D’une part je ne comprenais pas pourquoi l’IVG étant un choix pour la patiente, je ne pouvais pas avoir le choix de ne pas en faire. En fait, les femmes ne doivent pas prendre conscience qu’il s’agit d’un futur enfant, il ne faut surtout pas utiliser des termes qui pourrait supposer son existence.
Cependant moi je suis consciente qu’à huit semaines c’est un embryon dont on voit déjà la formation des mains, des pieds… Prendre conscience qu’à douze semaines c’est un être formé, quelle expérience ! Je n’en pouvais plus, je ressentais beaucoup de culpabilité et commençais à me demander si j’avais fait le bon choix. Je n’avais plus aucune envie d’aller en stage, je ne respectais pas mon éthique : cela valait-il le coup de faire cela pour avoir un poste ???!!!
Au cours de ma pratique j’ai ressenti qu’il y avait beaucoup de dysfonctionnements :
- Ne serait–il pas nécessaire de réaliser une véritable éducation de la femme et de son partenaire ? L’IVG doit-elle une fatalité de la vie, la seule réponse offerte à toute forme de grossesse non désirée ?
- J’ai eu la chance d’être orientée vers les bonnes personnes. Après beaucoup de peur, j’ai pu discuter avec mon chef de service.
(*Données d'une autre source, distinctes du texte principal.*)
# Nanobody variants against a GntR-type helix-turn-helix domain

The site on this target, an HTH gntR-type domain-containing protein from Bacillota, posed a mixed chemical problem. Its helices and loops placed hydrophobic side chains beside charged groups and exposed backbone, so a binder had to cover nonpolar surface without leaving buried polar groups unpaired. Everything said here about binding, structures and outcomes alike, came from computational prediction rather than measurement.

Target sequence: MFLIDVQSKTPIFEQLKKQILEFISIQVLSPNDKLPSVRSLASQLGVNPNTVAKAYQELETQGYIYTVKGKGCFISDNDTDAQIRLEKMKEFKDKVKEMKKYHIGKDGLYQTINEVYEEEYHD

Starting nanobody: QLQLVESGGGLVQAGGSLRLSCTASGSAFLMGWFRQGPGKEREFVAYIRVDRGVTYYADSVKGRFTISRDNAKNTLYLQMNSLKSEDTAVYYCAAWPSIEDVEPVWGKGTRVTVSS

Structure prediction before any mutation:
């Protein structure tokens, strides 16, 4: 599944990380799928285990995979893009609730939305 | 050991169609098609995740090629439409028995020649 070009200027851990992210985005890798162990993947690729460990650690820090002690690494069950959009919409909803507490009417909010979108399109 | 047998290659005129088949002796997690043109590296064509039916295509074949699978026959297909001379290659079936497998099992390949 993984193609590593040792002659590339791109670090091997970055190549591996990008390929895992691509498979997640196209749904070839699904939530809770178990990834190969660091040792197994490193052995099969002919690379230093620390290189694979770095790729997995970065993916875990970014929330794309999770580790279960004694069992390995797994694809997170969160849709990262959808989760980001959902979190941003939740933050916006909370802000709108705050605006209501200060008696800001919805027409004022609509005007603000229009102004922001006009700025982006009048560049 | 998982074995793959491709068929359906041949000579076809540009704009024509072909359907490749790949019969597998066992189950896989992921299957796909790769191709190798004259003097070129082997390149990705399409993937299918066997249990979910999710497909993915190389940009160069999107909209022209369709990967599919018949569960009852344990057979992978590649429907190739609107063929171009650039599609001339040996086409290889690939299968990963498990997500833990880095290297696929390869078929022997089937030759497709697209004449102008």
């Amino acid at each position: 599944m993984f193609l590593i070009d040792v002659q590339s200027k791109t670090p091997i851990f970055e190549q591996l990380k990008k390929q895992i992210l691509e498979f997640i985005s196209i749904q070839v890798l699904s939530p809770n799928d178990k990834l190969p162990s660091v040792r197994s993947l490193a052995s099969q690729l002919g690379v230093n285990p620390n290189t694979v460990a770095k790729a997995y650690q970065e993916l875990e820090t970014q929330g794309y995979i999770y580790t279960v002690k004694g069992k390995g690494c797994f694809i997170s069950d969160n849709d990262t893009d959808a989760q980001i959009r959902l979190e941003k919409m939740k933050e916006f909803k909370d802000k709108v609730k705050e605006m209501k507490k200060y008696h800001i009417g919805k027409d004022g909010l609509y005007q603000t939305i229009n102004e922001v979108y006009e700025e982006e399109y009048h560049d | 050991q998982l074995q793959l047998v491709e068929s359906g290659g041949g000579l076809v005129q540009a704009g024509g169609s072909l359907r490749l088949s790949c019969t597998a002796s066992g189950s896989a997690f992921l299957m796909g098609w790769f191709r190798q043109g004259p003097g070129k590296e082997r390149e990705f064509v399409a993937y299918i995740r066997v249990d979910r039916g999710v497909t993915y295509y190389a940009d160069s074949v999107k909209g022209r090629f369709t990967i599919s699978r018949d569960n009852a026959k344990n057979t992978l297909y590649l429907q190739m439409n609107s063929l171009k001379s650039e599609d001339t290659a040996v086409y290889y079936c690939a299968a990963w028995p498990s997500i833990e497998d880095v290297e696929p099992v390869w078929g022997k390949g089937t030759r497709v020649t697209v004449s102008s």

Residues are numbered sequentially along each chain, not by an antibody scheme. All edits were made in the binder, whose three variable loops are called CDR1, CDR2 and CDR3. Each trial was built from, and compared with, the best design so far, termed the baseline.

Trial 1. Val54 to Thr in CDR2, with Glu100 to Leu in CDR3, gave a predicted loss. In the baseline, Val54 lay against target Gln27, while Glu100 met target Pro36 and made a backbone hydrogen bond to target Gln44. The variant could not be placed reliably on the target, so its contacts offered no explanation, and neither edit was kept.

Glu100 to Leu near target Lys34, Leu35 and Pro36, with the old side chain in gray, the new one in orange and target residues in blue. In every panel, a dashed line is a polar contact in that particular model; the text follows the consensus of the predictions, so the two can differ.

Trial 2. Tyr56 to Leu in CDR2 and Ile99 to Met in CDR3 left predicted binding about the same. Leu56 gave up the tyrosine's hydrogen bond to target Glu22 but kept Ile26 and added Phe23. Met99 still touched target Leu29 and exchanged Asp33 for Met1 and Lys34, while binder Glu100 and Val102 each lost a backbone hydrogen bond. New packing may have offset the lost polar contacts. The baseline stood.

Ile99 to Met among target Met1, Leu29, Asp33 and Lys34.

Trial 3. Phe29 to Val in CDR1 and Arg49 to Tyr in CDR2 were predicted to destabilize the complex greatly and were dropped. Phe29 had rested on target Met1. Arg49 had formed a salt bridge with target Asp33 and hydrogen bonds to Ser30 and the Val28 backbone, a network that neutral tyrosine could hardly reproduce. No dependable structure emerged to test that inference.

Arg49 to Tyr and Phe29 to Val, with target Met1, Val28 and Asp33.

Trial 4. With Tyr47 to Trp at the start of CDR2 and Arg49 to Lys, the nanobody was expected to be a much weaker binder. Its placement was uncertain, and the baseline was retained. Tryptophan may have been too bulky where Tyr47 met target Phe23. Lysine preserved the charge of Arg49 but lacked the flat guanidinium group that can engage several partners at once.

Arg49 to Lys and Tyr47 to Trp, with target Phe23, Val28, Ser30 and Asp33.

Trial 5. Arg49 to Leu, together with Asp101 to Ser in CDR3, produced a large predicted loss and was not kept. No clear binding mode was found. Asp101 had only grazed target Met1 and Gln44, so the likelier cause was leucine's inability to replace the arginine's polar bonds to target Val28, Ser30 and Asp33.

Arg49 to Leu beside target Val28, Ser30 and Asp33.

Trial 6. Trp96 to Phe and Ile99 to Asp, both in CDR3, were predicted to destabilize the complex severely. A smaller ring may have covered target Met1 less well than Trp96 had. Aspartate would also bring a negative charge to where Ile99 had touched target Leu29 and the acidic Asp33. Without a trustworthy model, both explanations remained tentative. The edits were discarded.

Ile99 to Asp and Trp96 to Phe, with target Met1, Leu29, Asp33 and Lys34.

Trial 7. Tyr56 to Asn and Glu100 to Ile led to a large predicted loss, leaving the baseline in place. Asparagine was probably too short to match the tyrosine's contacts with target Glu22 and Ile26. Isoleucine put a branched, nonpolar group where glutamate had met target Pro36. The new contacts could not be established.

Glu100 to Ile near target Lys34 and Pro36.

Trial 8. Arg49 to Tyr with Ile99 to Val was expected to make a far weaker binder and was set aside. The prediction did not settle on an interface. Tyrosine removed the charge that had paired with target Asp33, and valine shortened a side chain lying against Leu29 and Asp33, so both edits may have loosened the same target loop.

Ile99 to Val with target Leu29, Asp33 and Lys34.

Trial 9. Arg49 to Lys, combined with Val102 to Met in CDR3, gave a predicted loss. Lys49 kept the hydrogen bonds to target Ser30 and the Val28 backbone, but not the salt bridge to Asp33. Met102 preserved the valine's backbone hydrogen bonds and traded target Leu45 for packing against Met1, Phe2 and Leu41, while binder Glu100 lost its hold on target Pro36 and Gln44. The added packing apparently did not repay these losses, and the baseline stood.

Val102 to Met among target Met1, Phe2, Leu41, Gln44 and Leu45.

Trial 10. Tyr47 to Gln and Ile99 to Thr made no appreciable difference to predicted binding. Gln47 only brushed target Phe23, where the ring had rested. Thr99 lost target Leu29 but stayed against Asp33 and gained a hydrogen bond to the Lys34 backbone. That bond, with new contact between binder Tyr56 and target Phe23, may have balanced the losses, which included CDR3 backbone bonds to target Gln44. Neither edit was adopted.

Il a été convenu que je n’en ferai pas pour le moment… Déjà une victoire, même si parfois je n’ai pas le choix d’en réaliser quand je suis la seule interne du service…
Je voudrais souligner qu’il y a beaucoup de femmes courageuses et que je respecte leur choix sans les juger malgré les difficultés qu’il m’est donné de pratiquer les IVG.